While systemic ketamine administration seems to have little effect on LTP induction, this experimental paradigm presents the inevitable possibility that procedures that intervene between systemic in vivo injection and ex-vivo slice recordings may interfere with the interaction of ketamine-induced synaptic plasticity and LTP. Therefore, next, we sought to test this premise more directly using perfusion of ketamine onto hippocampal brain slices. We also utilized a CORT exposure model of stress induction in both male and female mice to better recapitulate the clinical circumstances under which ketamine may be used as an antidepressant. Mice were given ad libitum access to either 100 μg/mL CORT or 1% ethanol, the vehicle control (CTL), in their drinking water for 14 days. All mice then underwent sucrose preference testing to confirm a stress phenotype. Mice that were exposed to CORT and demonstrated a sucrose preference of less than 75%, and control mice that demonstrated a sucrose preference of greater than 75% were used for investigation of hippocampal neurotransmission via field electrophysiology (Fig. 2A). We verified that CORT exposure reduced sucrose preference (indicative of a stress phenotype) in both male and female mice (Fig. 2B and C). Mice that underwent CORT treatment demonstrated small increases in paired-pulse ratio at select low ISIs but did not show a change in postsynaptic efficacy or baseline fEPSP responses (data not shown). Taken together, these data suggest that CORT exposure effectively induced a behavioral stress phenotype in mice, but had little impact on the overall strength of synaptic activity.

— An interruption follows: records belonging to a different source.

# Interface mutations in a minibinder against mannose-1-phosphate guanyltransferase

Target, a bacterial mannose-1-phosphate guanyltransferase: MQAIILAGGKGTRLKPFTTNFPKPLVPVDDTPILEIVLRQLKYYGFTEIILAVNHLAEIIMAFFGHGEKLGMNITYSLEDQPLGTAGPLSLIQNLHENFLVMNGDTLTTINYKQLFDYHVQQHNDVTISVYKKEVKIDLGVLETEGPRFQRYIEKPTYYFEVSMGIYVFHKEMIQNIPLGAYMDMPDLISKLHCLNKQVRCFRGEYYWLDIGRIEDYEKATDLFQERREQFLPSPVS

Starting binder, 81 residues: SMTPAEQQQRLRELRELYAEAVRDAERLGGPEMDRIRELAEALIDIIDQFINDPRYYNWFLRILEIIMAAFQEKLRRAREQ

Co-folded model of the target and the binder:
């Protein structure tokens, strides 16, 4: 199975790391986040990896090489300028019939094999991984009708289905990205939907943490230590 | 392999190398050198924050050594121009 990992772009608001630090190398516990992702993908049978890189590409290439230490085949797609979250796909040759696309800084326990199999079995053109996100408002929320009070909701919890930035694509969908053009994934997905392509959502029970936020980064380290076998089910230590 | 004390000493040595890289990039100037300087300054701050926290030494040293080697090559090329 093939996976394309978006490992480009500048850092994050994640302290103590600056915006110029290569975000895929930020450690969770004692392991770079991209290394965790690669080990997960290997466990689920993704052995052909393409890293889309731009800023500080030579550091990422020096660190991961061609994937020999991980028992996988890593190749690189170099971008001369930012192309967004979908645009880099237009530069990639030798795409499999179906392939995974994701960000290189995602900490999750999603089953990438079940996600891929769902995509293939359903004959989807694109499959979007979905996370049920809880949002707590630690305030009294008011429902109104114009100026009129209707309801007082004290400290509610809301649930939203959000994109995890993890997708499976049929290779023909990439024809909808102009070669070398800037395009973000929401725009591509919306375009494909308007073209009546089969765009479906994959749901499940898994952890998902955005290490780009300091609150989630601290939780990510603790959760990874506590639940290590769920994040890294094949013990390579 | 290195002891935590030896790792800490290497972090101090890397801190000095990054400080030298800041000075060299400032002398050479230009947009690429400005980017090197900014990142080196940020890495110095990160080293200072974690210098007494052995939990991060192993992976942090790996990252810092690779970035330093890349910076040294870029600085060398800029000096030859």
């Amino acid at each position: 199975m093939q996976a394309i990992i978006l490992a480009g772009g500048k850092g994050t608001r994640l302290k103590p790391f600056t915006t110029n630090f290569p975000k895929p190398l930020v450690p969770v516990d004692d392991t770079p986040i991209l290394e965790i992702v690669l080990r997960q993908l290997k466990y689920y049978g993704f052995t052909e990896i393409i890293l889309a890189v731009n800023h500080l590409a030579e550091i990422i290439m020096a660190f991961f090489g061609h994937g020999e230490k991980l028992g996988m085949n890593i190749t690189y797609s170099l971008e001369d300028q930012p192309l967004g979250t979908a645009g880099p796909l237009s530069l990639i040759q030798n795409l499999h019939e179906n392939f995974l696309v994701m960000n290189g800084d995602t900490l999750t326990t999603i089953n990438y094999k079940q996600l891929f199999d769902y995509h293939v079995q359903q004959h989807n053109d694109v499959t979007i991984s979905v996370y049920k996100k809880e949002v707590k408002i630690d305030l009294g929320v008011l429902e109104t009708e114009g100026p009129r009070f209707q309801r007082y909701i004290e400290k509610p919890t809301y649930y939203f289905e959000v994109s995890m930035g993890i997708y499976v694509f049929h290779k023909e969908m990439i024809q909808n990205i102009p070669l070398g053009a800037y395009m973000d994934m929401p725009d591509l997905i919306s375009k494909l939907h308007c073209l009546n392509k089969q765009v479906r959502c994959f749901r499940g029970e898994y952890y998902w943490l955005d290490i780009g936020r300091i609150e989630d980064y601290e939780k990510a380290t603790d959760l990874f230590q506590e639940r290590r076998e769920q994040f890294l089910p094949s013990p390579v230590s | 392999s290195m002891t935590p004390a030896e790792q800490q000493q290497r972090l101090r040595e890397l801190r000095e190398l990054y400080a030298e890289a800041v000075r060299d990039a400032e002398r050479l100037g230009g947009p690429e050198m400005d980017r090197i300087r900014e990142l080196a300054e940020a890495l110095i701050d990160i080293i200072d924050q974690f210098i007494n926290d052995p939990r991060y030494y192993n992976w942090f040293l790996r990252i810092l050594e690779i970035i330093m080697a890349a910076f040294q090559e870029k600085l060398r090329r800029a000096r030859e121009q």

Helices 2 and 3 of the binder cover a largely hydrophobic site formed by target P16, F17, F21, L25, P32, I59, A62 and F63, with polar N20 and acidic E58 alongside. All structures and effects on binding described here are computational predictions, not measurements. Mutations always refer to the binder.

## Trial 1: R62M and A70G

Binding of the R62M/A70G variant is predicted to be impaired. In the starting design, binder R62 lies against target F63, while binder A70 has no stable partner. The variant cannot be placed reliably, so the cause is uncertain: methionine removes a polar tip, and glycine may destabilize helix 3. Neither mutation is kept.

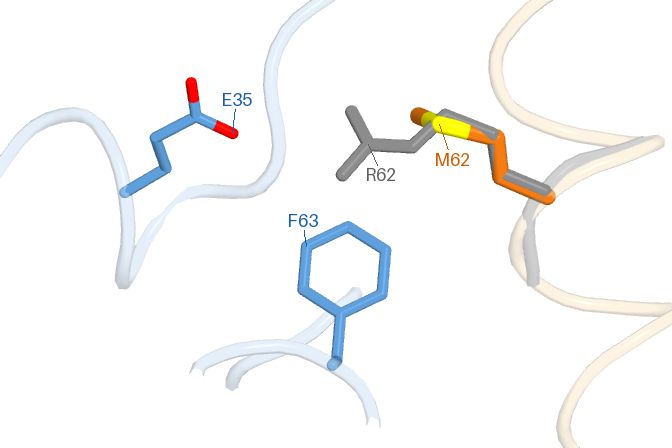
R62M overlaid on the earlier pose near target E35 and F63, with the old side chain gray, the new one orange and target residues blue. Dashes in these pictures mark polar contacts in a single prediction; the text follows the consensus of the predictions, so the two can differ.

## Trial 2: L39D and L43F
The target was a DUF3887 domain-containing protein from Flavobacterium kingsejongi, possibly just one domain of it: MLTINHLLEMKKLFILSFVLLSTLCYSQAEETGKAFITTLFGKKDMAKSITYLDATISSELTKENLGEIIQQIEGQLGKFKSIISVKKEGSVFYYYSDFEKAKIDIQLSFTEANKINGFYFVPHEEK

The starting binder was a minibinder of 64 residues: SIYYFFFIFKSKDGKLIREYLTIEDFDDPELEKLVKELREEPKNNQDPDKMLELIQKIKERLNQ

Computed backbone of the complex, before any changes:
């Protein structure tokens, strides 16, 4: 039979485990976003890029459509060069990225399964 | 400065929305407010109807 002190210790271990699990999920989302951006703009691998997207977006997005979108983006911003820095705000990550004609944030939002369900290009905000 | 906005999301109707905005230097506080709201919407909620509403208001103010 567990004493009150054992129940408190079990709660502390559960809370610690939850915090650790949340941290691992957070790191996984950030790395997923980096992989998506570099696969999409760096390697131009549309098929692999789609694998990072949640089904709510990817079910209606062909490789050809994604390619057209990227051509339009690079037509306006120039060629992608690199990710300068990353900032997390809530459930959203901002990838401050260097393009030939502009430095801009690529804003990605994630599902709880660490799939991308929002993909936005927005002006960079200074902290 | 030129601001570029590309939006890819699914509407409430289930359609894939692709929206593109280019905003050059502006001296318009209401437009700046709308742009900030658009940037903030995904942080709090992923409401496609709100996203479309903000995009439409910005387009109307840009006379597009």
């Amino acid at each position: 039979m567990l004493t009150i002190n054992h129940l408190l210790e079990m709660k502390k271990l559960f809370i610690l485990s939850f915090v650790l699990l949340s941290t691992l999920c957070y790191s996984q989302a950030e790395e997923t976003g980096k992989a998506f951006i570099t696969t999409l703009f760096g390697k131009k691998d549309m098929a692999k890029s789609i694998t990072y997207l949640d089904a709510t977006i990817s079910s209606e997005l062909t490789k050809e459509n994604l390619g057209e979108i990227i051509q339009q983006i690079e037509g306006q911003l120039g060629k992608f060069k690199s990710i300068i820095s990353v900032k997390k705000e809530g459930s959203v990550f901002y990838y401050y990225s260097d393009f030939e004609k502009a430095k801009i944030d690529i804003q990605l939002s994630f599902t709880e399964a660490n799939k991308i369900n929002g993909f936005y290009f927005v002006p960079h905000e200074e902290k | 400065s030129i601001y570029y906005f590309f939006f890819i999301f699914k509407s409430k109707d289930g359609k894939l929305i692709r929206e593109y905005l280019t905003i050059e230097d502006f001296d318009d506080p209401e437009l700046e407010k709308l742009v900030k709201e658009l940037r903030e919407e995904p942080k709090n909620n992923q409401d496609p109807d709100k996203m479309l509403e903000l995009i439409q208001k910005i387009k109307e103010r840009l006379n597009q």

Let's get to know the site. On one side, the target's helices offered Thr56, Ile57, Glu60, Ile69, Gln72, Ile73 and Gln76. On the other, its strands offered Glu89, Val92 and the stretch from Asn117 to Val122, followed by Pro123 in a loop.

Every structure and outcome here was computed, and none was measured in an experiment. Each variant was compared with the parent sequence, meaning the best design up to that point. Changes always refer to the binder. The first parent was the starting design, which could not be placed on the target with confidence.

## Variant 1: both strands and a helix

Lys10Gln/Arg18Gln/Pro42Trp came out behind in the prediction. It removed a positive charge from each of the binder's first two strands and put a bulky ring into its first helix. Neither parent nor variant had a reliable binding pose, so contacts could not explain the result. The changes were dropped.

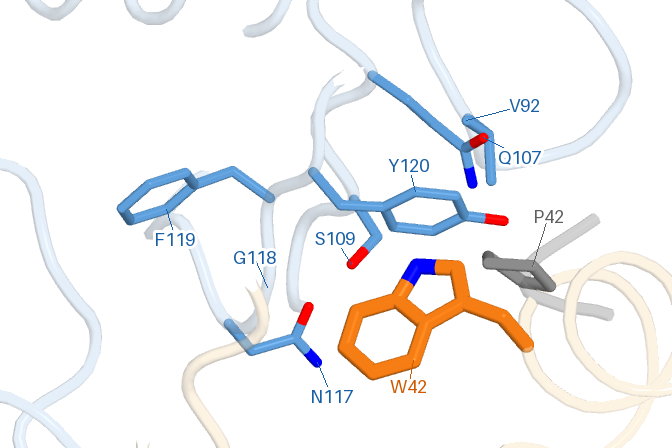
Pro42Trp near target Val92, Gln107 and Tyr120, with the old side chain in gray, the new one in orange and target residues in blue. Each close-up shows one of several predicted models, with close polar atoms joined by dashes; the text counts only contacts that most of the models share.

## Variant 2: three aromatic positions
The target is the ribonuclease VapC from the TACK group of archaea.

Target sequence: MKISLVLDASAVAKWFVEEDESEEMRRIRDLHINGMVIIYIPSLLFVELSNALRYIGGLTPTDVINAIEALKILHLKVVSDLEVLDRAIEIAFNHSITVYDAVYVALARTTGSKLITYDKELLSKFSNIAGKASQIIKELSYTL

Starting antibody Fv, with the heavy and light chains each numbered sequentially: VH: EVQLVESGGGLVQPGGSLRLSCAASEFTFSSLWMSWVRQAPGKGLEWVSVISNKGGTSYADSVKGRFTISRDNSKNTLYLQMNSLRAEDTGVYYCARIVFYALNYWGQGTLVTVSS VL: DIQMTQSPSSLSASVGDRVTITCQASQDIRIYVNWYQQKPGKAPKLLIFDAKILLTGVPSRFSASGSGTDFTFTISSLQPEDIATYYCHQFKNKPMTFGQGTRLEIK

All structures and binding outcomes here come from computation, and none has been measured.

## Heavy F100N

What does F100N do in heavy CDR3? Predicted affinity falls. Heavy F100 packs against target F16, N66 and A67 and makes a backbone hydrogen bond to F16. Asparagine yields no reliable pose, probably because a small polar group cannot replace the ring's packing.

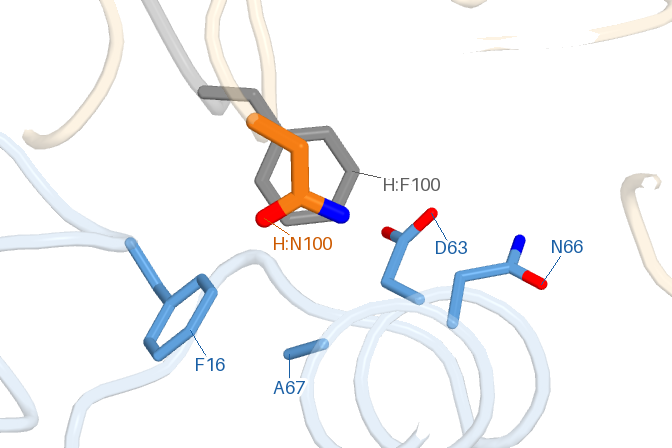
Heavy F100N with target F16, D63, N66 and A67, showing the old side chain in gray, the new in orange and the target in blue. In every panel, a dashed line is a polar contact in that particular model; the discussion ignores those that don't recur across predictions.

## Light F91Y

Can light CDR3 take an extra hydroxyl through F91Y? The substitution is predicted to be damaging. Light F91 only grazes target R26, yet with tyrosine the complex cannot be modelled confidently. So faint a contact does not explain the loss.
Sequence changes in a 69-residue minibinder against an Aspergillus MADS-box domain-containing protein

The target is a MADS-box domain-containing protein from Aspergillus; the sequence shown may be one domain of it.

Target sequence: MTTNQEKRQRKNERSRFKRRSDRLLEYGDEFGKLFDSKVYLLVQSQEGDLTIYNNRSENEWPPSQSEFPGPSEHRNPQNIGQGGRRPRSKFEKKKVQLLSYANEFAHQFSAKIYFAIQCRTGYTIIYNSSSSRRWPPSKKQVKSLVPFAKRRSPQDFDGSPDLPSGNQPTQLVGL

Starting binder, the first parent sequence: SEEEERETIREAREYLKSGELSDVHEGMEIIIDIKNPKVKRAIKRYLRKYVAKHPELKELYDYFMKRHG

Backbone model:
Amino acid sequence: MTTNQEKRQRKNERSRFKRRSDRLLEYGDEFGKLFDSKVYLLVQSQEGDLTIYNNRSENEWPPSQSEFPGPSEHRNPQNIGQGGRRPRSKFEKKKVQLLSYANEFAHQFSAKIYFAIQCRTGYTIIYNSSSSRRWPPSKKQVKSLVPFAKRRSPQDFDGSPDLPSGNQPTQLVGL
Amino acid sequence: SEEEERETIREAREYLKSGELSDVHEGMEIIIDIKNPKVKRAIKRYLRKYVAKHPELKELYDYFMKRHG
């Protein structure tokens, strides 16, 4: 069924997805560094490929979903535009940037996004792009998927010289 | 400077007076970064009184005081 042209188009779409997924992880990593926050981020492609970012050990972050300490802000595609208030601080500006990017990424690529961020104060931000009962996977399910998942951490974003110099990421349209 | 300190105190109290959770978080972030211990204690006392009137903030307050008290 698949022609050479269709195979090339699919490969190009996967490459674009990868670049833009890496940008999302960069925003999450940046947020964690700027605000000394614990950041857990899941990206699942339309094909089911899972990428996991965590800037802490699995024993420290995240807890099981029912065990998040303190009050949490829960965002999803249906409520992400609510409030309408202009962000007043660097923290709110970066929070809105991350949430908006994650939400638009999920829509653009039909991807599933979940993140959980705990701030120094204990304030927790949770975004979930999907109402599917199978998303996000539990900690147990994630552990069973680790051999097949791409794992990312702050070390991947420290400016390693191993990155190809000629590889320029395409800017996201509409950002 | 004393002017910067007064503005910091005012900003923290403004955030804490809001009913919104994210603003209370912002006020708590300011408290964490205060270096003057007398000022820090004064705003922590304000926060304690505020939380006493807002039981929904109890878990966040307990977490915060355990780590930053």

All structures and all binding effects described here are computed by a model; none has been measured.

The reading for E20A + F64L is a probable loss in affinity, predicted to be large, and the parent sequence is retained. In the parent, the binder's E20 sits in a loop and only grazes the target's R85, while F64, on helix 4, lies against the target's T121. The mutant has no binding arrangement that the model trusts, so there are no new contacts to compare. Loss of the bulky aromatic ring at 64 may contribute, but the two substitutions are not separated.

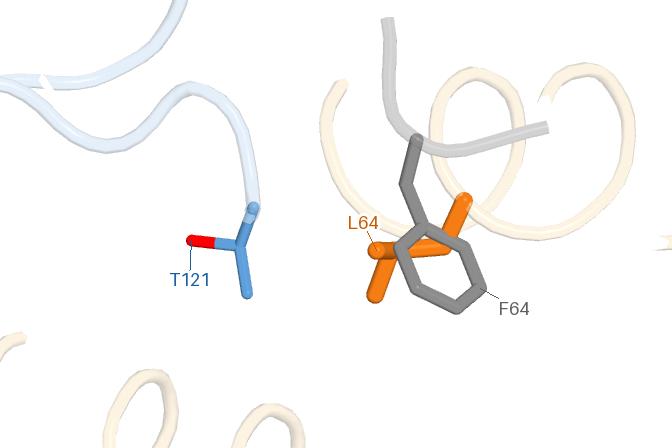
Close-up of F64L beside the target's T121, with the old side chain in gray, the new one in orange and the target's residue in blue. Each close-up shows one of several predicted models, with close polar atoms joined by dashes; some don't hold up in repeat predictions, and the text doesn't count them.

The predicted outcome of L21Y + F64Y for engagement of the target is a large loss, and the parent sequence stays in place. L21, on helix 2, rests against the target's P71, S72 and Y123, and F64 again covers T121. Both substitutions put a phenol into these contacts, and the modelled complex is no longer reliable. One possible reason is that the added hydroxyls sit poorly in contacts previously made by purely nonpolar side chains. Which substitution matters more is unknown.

Fig. 2: CORT exposure induces a behavioral stress phenotype in mice.
figure 2

A Schematic depiction of the experimental protocol. B Male mice exposed to CORT showed a reduction in sucrose consumption relative to control, indicating a stress-like phenotype. (Control n = 12; CORT n = 13; unpaired t-test, p < 0.0001). C Female mice exposed to CORT showed a reduction in sucrose consumption relative to control, indicating a stress-like phenotype. (Control n = 10; CORT n = 14; unpaired t-test, p < 0.0001). ****p < 0.0001.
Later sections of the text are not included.